Methemoglobinemia is a rare blood disorder characterized by the oxidation of
heme iron from ferrous (Fe2+) to ferric (Fe3+) state, which increases
oxygen affinity and impairs
oxygen release to the tissue causing
hypoxia. It can be congenital or acquired; however, most cases are acquired and caused by exogenous substances such as medications, chemicals, and environmental substances.

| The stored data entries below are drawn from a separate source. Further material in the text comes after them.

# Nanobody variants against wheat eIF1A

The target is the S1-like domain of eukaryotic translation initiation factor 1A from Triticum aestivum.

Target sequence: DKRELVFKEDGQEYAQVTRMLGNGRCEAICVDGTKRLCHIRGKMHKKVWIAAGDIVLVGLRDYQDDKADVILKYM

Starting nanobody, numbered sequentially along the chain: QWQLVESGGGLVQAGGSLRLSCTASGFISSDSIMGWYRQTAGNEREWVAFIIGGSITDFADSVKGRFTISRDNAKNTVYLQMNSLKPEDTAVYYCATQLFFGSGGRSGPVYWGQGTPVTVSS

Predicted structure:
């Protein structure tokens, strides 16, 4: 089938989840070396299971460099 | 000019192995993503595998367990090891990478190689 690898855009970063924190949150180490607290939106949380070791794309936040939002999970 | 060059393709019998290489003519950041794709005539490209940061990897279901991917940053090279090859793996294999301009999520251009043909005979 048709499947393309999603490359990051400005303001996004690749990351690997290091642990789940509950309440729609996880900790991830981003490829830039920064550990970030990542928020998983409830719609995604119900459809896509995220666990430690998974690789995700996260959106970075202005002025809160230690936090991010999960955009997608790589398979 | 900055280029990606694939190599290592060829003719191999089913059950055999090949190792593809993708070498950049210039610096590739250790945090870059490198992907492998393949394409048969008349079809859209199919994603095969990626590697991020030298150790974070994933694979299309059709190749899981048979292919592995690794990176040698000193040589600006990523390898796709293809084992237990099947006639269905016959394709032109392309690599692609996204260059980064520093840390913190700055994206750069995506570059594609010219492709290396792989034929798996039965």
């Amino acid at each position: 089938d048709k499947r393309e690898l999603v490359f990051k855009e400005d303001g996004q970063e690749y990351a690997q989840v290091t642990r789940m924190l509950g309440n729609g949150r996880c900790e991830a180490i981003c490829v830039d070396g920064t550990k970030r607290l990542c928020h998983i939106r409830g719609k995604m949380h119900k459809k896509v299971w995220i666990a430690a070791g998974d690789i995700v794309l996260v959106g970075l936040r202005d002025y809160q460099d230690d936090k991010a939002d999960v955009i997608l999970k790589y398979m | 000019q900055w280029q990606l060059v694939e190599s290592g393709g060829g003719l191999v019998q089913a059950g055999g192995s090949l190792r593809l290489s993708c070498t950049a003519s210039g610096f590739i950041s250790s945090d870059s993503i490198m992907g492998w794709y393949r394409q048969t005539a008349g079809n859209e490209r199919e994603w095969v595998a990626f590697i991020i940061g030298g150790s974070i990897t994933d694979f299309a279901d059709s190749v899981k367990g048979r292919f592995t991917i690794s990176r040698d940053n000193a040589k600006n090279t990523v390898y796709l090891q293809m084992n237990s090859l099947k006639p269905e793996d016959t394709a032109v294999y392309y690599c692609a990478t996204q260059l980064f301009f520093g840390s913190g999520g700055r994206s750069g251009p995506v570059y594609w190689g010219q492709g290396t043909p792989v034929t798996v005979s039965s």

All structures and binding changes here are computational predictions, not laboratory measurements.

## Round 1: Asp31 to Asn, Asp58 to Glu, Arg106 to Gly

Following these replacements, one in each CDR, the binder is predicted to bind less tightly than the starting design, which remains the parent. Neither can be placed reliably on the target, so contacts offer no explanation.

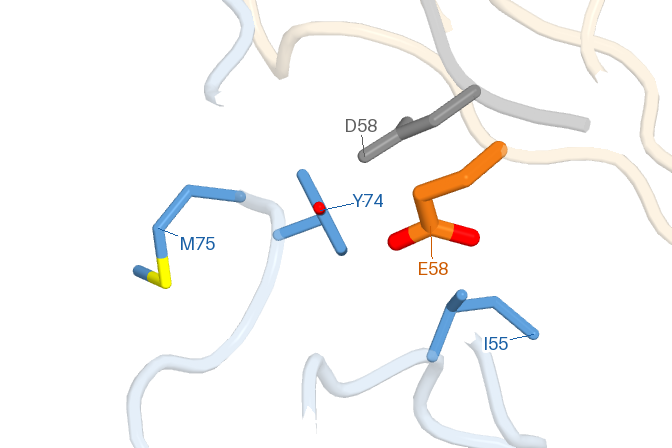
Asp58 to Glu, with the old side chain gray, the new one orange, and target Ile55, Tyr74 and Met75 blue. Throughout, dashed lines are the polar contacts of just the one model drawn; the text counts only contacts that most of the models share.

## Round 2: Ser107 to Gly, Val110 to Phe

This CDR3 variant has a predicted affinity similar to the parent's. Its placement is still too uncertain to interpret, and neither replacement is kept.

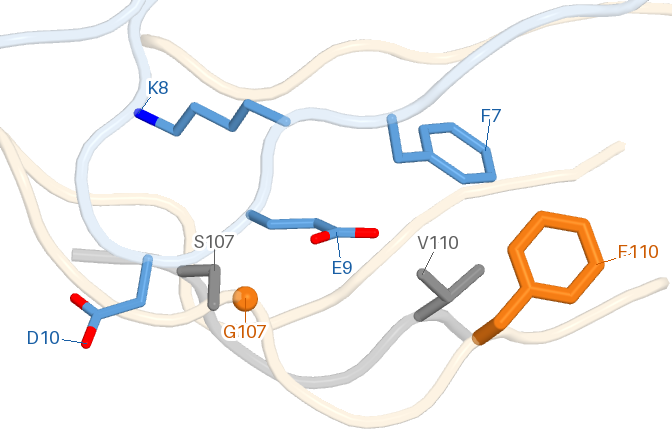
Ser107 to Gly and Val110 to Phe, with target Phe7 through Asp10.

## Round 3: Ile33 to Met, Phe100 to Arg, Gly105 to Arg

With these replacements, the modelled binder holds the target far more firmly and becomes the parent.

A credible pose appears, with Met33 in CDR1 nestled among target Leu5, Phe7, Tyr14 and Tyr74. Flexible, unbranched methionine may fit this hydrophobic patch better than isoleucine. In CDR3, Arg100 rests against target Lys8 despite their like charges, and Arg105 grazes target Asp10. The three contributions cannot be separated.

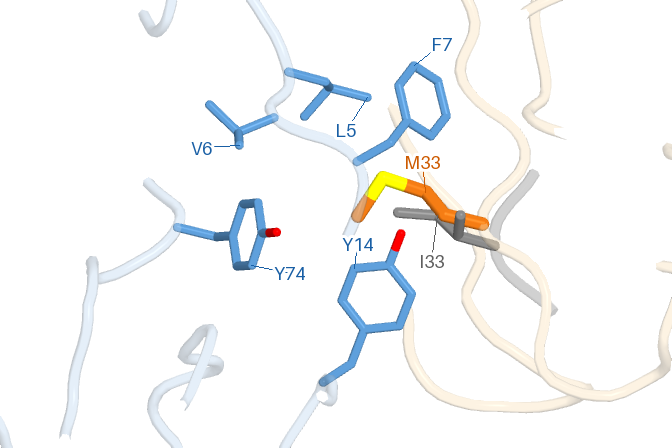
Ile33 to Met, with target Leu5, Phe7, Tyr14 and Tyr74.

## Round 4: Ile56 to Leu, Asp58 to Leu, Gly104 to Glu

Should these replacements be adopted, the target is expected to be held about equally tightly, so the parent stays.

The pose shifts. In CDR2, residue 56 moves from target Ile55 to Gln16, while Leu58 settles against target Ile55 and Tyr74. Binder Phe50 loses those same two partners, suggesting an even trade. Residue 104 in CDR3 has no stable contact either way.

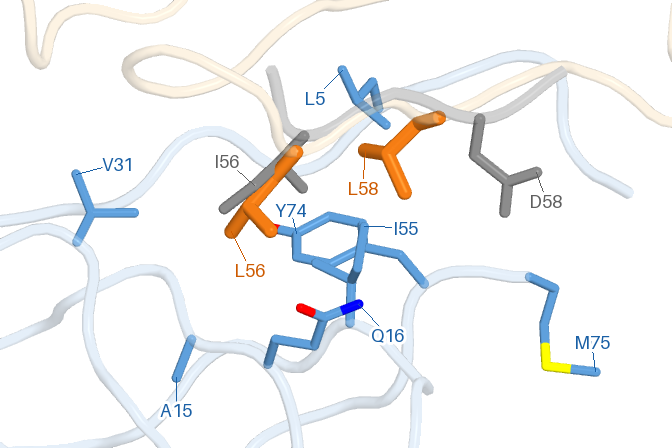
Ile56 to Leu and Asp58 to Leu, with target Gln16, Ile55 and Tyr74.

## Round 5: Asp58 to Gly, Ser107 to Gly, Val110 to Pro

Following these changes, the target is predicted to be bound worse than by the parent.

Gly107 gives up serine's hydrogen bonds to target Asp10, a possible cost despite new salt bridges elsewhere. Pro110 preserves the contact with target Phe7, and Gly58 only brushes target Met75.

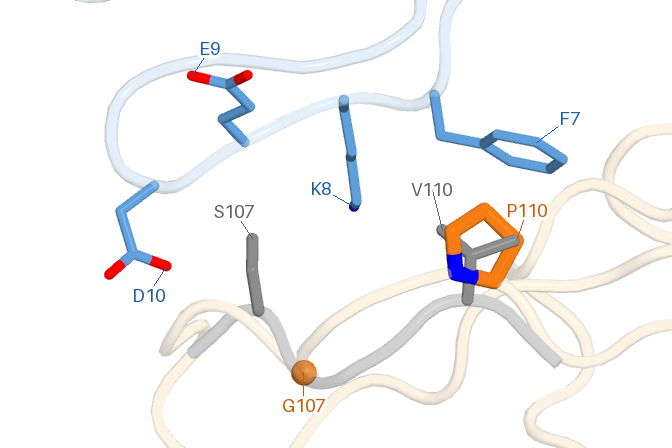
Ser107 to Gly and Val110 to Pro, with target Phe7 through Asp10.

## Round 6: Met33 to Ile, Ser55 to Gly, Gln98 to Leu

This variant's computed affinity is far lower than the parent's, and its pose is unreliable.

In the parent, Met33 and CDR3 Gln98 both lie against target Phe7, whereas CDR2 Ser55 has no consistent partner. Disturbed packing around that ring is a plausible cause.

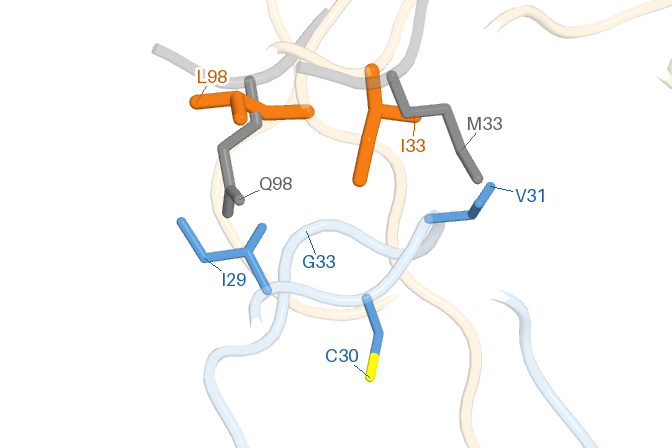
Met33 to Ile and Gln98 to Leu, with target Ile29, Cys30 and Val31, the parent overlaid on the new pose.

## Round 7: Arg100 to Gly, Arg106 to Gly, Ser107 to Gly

Phenazopyridine is an over-the-counter urinary
analgesic medication commonly used for symptomatic relief of
dysuria and has been reported to cause
methemoglobinemia. However, only a handful of cases of
phenazopyridine-induced
methemoglobinemia have been reported. We present a case of an 89-year-old female who presented with severe
hypoxia,
shortness of breath,
headache,
nausea, and
dizziness caused by
phenazopyridine-induced
methemoglobinemia. She was found to have a
methemoglobin level of 21.5% and was treated with
methylene blue, leading to a rapid improvement of her symptoms. She was taking one over-the-counter
phenazopyridine 200 mg
tablet three times daily for two weeks for her chronic
dysuria. This case highlights the need to have a high index of suspicion of
phenazopyridine-induced
methemoglobinemia in a patient presenting with unexplained
shortness of breath with a history of
phenazopyridine use as it could lead to severe
methemoglobinemia with
hypoxia that could potentially be fatal if not promptly diagnosed.